The deal comes down to this: my teacher, in this case Shoji Sensei… we were… I was trying to figure out… on one level I wanted to train the way he was asking me to train – which is respect – because he was giving me something really cool, and on the other level, the level of the ten perfections, because he’d already done it and had a good idea about human nature – he had his own life – there’s a couple of things that he simply said “Start here. If you get this part even engaged and you start working on it, you will have immediate relief.” “Relief? Relief of what? Is there a threat I don’t know about?” And he said “you’ll have immediate relief…”
And so I’m going to address that a little bit with you as we play.
You know, I tell you like: when you can be really sincere and you thank the person that whacked you, because you realize, they just showed you that you weren’t out of the way. That’s what they really did. They didn’t think, “I’m going to make this person’s life miserable, and they’ll go to bed feeling bullied like they did in eighth grade…” It’s not that. It’s just: “oh… under these conditions I get whacked when I don’t get out of the whack-zone.”
That’s a good thing.
It’s a good thing.
To be able to deal with yourself, that part of you, so then whatever you want to call that part of yourself… …one of the big nemeses of a student progressing is arrogance, to be honest with you. And it takes so many forms, and some of it is so subtle, and so justifiable, and I’ll give you an example: how many of you can find a friend who will back up, justify, and totally agree with your arrogance: “they shouldn’t talk to you that way…” and all that stuff?

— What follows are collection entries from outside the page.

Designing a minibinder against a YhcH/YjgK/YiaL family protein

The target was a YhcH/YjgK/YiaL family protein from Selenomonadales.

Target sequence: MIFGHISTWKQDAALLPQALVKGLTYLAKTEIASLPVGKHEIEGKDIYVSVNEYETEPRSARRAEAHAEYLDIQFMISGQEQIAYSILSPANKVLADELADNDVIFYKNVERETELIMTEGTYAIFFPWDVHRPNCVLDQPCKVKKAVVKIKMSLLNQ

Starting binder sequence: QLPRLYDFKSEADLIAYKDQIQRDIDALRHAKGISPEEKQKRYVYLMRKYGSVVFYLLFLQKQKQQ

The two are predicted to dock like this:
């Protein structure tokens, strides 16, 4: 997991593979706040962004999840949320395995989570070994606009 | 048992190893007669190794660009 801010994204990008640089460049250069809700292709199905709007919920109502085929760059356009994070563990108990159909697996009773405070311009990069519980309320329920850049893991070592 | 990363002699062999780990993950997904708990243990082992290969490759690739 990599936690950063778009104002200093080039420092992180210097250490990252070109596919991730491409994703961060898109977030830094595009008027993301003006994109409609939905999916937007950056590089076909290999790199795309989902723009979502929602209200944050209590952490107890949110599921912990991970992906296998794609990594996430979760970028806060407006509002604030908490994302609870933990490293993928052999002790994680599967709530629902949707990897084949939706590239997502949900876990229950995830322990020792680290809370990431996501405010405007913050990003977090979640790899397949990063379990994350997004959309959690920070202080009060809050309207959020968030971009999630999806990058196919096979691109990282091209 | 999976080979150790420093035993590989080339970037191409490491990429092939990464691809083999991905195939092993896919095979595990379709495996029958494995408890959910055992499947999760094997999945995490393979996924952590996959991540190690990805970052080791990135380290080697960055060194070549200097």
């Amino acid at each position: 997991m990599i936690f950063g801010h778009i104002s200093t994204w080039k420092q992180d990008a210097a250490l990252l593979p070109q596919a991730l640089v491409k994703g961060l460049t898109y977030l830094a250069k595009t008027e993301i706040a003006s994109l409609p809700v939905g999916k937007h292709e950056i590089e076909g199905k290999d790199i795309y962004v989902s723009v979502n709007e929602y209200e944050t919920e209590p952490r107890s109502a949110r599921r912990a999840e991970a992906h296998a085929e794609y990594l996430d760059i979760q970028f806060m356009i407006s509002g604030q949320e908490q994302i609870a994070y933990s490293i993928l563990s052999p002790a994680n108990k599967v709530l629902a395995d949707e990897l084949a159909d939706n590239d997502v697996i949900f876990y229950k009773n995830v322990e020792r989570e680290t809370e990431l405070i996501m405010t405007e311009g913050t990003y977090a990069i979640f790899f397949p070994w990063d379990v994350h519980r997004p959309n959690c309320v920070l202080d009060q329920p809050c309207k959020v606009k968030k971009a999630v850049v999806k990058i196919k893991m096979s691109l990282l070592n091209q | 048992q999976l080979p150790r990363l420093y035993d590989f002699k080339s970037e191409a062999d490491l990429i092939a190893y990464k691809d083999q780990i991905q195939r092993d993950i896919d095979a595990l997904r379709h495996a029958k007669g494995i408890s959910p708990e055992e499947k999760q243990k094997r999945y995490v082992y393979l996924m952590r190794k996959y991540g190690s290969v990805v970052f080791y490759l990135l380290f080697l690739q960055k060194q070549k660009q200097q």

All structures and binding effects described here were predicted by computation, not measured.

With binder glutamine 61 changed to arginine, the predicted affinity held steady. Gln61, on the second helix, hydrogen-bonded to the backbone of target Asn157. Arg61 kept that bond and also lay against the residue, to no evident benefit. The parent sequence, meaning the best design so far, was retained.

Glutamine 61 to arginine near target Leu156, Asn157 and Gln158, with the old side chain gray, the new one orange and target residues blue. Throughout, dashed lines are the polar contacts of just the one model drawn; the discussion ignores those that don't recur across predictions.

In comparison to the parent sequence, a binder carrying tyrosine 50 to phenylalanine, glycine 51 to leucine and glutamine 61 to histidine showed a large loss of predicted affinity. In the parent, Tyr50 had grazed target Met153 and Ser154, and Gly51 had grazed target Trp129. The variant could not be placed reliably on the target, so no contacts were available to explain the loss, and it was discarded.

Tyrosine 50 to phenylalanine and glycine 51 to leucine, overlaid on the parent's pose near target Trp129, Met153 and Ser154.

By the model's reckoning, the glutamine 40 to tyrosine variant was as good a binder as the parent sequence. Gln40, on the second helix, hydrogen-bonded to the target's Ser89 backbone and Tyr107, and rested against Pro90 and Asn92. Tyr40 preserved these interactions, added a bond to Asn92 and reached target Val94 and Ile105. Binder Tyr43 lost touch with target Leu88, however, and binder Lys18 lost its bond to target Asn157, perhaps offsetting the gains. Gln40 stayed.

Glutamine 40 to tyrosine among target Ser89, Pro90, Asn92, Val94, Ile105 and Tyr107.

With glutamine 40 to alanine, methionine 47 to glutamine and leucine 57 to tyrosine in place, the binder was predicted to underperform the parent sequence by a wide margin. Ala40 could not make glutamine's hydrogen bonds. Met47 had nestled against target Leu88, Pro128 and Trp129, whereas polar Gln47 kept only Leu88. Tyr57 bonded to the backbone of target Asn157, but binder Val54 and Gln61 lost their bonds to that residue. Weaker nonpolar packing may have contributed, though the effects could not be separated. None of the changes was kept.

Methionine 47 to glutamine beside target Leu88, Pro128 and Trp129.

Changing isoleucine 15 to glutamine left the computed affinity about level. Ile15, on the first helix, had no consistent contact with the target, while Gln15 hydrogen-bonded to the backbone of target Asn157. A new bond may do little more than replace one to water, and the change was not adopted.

You can find them pretty easy.
How many friends do you have who can say, “Peter, you’re being kind of like an ass. This isn’t a good way to operate. These people have feelings and in many cases they’re quite intelligent. And you’re pretending that this thing you have going on is more important”?

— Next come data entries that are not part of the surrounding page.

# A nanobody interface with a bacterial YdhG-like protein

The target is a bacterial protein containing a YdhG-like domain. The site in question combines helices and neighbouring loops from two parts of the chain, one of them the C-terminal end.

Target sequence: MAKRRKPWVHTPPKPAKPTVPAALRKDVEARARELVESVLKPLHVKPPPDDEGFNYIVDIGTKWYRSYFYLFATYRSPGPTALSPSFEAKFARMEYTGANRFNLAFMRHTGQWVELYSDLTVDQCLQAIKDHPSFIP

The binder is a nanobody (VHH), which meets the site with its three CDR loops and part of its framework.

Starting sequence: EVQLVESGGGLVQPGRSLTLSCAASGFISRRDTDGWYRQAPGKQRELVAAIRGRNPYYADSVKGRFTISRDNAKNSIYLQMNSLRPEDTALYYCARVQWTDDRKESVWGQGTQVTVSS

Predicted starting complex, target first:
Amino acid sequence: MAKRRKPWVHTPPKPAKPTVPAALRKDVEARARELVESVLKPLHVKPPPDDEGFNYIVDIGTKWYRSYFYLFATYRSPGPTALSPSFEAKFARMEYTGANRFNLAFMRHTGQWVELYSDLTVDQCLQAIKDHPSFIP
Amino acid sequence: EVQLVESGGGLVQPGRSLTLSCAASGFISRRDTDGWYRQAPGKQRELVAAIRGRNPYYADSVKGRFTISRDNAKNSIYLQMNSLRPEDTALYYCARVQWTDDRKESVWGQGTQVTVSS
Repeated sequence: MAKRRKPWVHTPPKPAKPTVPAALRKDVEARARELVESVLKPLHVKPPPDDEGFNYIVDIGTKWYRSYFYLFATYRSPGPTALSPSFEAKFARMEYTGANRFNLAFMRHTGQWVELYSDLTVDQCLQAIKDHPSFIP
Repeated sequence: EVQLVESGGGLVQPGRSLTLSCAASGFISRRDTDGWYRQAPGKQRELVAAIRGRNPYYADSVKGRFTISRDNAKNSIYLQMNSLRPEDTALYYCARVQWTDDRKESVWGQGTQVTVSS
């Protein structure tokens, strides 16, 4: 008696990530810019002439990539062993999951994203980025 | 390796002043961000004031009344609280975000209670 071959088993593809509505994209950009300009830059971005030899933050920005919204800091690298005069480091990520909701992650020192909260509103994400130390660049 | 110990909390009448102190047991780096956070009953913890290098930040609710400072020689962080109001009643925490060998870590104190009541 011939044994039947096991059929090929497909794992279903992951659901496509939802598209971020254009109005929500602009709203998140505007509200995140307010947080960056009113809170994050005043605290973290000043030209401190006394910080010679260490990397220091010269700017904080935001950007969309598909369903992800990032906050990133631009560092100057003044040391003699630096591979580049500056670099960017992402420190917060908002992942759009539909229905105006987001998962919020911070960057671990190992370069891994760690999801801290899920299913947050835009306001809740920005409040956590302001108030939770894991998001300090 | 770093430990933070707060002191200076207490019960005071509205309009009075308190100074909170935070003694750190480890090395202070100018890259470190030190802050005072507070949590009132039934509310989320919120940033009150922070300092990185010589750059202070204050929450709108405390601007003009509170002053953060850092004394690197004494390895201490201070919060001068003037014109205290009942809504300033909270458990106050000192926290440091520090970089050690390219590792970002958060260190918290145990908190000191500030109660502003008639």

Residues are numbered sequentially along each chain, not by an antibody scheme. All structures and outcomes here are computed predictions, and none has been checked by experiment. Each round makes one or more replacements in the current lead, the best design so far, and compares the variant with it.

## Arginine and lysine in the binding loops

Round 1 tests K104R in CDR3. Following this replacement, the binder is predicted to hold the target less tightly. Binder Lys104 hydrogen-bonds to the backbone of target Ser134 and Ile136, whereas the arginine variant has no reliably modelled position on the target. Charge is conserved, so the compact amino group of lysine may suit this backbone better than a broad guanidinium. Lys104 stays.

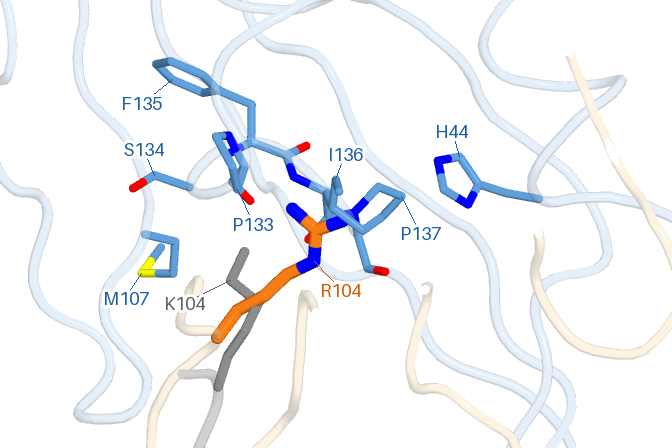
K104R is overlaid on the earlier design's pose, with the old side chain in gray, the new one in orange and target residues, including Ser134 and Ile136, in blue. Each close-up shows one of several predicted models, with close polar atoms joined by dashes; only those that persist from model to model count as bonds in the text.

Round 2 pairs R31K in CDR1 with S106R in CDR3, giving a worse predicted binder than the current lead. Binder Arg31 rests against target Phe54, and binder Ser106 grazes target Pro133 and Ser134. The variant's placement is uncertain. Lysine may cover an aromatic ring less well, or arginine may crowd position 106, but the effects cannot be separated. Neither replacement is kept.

So I’m going to ask you to do this exercise with yourself.
This is ongoing. This is a verb. You have to work on this all the time… And it’s more like: you start recognizing how subtle arrogance is. And then you’ll see how you try to deal with your arrogance by being arrogant back at it. That’s the first step. You’ll do that for sure.
Now… Nothing I’m telling you is me ridiculing you. It’s just some-one who’s been there pointing out trail-markers… You know that part that says “don’t go left”. Really, don’t do it, man. It’s not about if you can survive it, you’ll just die. There is no good ‘left’ on this thing.
In the case of this arrogance thing, to discover the difference between having a good, healthy sense of boundaries, self-esteem, and all that good stuff… you cannot have that little aspect of us, the arrogant part, come up with the rules.
And that’s the trick.
Maybe, as we learn in here, you’ll discover how you made up rules, and stories, and things to reinforce those stories, and how you listened with special ears when you got feedback, and you ignored everything that didn’t fit what you wanted… But what-ever you want to talk about, with it, that’s one of the first places to begin. Because it’s in your way. The sensory part I’m trying to show you, with ki, the kind of magic… that is totally in the way of it. That totally blocks your ability to have a very real set of feedback on energy stuff.
When you relieve yourself from this one part, the subtlety will be more available to you.
But also, sometimes the arrogance is false humility. It’s false. It appears to be like the person’s getting it, but it’s actually false.
And as I’ve told you: in here, function is what we look at.